[Input data]:
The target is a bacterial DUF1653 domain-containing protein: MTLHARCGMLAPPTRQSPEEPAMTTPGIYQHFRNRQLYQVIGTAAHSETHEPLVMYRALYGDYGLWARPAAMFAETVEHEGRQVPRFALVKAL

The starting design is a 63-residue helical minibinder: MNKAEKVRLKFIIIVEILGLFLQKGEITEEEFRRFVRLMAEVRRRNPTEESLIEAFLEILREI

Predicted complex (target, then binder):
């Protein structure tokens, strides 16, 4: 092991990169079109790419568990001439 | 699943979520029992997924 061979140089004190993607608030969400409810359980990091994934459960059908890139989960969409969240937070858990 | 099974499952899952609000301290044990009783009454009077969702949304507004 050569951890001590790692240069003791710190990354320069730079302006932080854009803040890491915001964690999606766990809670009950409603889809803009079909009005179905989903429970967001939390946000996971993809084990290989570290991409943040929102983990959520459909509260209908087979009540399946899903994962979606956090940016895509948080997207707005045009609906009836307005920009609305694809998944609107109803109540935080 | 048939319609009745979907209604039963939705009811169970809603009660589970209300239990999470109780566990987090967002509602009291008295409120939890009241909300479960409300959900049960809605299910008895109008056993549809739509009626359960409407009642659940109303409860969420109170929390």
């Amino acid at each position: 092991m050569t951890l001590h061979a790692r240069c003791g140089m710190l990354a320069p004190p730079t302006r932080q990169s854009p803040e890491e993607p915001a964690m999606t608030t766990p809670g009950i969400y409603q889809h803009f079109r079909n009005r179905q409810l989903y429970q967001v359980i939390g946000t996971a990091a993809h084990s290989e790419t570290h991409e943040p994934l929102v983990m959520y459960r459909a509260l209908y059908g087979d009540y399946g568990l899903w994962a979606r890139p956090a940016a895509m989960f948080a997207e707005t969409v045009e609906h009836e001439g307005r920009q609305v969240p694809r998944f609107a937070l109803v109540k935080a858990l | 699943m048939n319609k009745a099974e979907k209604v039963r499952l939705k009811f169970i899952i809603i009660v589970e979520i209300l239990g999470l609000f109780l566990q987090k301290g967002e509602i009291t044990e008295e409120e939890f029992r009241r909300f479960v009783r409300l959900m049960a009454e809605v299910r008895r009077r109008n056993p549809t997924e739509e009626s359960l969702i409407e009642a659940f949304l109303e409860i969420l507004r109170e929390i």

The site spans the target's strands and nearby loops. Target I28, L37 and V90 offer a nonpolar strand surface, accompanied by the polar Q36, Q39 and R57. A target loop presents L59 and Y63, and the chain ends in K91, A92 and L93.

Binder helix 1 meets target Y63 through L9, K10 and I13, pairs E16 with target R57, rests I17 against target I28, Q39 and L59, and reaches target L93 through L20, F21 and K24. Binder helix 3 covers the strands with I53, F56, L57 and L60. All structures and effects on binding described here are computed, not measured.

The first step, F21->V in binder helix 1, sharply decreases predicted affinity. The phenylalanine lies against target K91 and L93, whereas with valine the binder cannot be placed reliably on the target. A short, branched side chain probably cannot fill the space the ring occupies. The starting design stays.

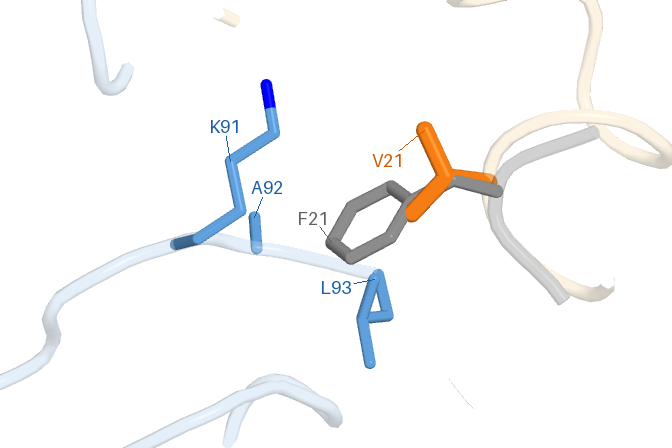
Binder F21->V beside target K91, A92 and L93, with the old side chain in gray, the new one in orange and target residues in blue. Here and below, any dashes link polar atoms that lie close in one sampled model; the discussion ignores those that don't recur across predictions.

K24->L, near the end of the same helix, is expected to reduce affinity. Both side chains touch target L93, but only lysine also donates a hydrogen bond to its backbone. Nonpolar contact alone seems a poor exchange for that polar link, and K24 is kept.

[Your goal]:
Find every line above where the word "design" occurs, and copy that line.

[Written answer]:
The starting design is a 63-residue helical minibinder: MNKAEKVRLKFIIIVEILGLFLQKGEITEEEFRRFVRLMAEVRRRNPTEESLIEAFLEILREI
The first step, F21->V in binder helix 1, sharply decreases predicted affinity. The phenylalanine lies against target K91 and L93, whereas with valine the binder cannot be placed reliably on the target. A short, branched side chain probably cannot fill the space the ring occupies. The starting design stays.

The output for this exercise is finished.